(Beginning of Listed entries)

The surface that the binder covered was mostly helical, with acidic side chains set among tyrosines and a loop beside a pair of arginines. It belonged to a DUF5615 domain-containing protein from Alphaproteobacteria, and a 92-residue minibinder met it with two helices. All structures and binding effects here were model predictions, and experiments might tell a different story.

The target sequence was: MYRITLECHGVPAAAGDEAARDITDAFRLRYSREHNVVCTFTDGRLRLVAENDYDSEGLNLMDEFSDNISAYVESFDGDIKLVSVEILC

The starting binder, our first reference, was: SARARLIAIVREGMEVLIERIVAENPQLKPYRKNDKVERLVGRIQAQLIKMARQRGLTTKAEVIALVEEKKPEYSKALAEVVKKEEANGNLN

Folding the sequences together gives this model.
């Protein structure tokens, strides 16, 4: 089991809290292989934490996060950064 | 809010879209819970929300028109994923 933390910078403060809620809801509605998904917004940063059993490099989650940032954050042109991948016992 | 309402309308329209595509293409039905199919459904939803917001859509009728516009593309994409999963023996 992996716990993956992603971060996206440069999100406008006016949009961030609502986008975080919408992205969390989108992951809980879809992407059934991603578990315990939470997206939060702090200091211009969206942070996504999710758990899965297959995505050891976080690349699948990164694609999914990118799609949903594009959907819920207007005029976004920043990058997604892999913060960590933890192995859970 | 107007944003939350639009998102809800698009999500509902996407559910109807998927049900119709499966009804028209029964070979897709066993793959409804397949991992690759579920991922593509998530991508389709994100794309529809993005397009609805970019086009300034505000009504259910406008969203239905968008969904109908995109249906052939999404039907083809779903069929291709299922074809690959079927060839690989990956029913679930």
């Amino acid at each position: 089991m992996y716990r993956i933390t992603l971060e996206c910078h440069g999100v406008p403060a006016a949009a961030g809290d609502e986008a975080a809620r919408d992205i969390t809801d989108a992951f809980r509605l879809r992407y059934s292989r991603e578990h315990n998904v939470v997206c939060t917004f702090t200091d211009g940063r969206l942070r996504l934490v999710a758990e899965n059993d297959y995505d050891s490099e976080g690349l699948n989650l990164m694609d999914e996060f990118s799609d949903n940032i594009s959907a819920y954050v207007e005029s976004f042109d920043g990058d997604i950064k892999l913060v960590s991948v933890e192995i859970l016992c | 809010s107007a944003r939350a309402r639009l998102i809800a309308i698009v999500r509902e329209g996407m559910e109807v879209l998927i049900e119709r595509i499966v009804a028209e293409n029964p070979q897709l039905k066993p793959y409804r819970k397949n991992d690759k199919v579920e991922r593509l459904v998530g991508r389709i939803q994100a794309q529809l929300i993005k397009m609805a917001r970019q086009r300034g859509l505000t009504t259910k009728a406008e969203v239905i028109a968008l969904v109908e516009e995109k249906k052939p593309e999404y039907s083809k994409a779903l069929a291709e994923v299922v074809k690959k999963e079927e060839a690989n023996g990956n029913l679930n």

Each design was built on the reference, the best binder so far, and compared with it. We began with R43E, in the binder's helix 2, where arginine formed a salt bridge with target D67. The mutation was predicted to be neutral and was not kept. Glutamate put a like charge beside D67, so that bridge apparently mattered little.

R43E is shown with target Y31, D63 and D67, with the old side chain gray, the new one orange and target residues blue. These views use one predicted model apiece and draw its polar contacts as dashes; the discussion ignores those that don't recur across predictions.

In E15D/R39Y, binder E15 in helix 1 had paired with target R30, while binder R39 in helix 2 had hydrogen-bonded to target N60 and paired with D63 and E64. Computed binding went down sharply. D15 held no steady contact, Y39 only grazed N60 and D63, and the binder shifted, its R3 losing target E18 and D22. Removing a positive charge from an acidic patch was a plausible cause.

(End of Listed entries)

### What you will do
Each line of the entries where the string "with" occurs should be shown.

### Exercise output
The surface that the binder covered was mostly helical, with acidic side chains set among tyrosines and a loop beside a pair of arginines. It belonged to a DUF5615 domain-containing protein from Alphaproteobacteria, and a 92-residue minibinder met it with two helices. All structures and binding effects here were model predictions, and experiments might tell a different story.
Each design was built on the reference, the best binder so far, and compared with it. We began with R43E, in the binder's helix 2, where arginine formed a salt bridge with target D67. The mutation was predicted to be neutral and was not kept. Glutamate put a like charge beside D67, so that bridge apparently mattered little.
R43E is shown with target Y31, D63 and D67, with the old side chain gray, the new one orange and target residues blue. These views use one predicted model apiece and draw its polar contacts as dashes; the discussion ignores those that don't recur across predictions.
In E15D/R39Y, binder E15 in helix 1 had paired with target R30, while binder R39 in helix 2 had hydrogen-bonded to target N60 and paired with D63 and E64. Computed binding went down sharply. D15 held no steady contact, Y39 only grazed N60 and D63, and the binder shifted, its R3 losing target E18 and D22. Removing a positive charge from an acidic patch was a plausible cause.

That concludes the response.